Stephen Tyman introduces the thought of the late philosopher John William Miller and the unique conception of idealism he contributed to the philosophical tradition.
A longtime Mark Hopkins Professor of Intellectual and Moral Philosophy at Williams College featured prominently in Joseph Epstein's Masters: Portraits of Great Teachers, John William Miller is now represented by five volumes, only one of which was published during his lifetime. The four posthumous volumes have been compiled by George Brockway, who has skillfully edited certain of Miller's archival writings into thematically structured works. The Miller Archive, housed in the library of Williams College in Williamstown, Massachusetts, is a massive collection of papers written for widely various occasions, often in the form of personal letters, and composed over the course of six decades. The collection includes many fragments, a great deal of occasional material, and much duplication.
Tyman has based his study on the published writings and on his own extensive research in the Miller Archive. He places Miller firmly in the German idealist tradition of Kant and Hegel, while showing that Miller's "historical idealism" furnishes a strikingly novel version of this philosophy. Tyman begins with Miller's most original concept, that of the "midworld," which orients the entirety of Miller's thinking and represents what may be the only successful resolution of the famous problem of "dualism" that has vexed modern philosophy since Descartes in the seventeenth century. Tyman offers a careful comparison of Miller's ethics with that of Kant, which leads naturally into a similar treatment of Miller's extensive reflections on "the philosophy of history."

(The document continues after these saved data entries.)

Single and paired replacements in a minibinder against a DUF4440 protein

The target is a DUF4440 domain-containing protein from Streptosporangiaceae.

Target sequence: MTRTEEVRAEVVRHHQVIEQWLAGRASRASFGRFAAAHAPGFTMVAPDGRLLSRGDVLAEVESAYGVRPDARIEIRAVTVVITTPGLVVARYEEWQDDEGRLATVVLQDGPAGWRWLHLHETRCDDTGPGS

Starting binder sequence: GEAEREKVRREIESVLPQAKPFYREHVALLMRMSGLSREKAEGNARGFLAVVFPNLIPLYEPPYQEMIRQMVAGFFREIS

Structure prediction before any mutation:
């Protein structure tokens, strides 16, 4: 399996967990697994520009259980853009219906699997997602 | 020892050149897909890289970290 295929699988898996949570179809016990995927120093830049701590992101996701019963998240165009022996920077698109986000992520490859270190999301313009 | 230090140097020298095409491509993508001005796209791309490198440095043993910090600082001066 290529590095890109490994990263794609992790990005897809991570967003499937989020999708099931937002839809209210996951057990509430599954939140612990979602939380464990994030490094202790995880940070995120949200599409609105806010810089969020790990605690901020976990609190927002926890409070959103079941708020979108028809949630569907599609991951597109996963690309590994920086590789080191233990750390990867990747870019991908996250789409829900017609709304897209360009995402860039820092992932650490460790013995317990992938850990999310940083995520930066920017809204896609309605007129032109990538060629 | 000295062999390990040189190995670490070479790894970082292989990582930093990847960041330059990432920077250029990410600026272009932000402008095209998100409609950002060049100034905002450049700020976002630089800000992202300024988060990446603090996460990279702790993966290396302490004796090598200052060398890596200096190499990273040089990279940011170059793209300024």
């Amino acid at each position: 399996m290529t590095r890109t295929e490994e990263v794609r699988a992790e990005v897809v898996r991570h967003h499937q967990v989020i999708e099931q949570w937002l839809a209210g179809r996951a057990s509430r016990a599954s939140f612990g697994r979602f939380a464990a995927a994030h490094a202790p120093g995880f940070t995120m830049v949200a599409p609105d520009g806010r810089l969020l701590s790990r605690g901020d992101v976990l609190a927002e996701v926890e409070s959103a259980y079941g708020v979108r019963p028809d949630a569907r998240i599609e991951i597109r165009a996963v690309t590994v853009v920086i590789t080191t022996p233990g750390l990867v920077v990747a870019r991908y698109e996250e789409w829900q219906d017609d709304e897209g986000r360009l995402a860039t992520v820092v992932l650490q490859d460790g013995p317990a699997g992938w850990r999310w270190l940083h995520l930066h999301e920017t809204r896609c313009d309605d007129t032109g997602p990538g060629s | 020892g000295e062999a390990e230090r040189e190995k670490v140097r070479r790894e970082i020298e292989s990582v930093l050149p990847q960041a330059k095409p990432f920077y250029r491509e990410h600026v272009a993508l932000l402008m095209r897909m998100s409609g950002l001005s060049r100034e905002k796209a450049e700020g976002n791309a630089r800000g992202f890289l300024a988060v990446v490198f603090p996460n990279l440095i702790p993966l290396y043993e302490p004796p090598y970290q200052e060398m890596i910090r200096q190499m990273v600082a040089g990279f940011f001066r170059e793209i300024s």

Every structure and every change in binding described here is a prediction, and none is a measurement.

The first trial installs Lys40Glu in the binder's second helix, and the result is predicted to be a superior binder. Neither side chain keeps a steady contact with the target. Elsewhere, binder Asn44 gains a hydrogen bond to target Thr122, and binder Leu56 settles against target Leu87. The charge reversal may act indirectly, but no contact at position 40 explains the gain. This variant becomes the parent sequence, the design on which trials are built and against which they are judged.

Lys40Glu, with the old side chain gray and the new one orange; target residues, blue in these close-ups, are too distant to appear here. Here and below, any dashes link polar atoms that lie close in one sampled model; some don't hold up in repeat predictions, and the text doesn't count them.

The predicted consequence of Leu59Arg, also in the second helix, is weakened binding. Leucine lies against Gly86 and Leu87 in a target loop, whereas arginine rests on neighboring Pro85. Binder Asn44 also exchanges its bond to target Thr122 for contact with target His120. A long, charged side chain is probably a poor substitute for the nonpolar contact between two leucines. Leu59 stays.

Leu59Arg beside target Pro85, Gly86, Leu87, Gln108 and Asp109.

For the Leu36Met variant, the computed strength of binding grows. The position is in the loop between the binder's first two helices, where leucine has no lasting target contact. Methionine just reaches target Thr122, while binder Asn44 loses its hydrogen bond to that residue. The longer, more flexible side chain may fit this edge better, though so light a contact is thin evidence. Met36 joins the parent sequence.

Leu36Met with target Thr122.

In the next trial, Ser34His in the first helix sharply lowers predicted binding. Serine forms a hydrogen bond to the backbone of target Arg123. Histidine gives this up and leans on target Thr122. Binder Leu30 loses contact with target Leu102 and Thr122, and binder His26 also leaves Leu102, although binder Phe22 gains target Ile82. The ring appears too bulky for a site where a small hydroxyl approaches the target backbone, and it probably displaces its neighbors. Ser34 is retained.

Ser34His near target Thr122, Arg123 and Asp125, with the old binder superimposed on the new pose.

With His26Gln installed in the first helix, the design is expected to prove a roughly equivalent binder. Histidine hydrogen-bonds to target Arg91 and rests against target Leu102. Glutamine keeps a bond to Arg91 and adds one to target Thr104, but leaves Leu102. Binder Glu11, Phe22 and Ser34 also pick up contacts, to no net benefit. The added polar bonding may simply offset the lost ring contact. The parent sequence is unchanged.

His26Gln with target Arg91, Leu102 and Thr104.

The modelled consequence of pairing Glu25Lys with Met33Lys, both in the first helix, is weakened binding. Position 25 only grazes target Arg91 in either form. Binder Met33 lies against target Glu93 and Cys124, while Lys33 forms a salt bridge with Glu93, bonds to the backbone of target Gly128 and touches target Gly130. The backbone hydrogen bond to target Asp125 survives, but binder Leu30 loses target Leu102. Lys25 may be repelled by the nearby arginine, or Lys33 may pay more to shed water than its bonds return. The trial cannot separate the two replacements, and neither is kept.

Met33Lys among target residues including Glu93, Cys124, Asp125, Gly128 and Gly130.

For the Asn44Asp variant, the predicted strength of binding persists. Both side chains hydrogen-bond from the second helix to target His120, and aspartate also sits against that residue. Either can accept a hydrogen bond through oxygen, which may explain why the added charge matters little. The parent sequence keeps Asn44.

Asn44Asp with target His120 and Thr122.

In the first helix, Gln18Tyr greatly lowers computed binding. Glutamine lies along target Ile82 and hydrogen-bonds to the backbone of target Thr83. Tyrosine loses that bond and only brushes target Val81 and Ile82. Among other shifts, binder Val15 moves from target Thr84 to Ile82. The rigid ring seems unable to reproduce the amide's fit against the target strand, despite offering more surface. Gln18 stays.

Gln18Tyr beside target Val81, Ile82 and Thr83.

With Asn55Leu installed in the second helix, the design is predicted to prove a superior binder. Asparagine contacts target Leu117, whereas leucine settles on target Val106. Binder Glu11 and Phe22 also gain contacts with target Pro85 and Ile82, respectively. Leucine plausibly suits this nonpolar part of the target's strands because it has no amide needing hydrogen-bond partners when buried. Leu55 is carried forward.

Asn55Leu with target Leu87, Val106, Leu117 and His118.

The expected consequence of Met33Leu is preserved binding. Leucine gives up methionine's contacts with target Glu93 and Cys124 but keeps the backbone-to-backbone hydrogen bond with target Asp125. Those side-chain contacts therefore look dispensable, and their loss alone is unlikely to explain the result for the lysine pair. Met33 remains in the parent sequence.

Throughout his discussion, Tyman emphasizes the aptness of Miller's conception of idealism in relation to contemporary discussion on a wide range of problems, and particularly upon the historical background of the conceptual problems that, both within and without classical idealism, have motivated the questions that characterize the contemporary situation. He has organized the book into chapters that cover the areas that Miller himself had marked off as central, showing how and why this centrality is conceived, and how it constitutes a revision of long-standing cognitive attitudes that have led to an impasse between idealism and its opponents, to the detriment of each. In particular, conceptions of causality, of morality and free will, of metaphysics and epistemology are subjected to critical review, as a wholly new vantage point concerning the nature of the philosophical enterprise arises.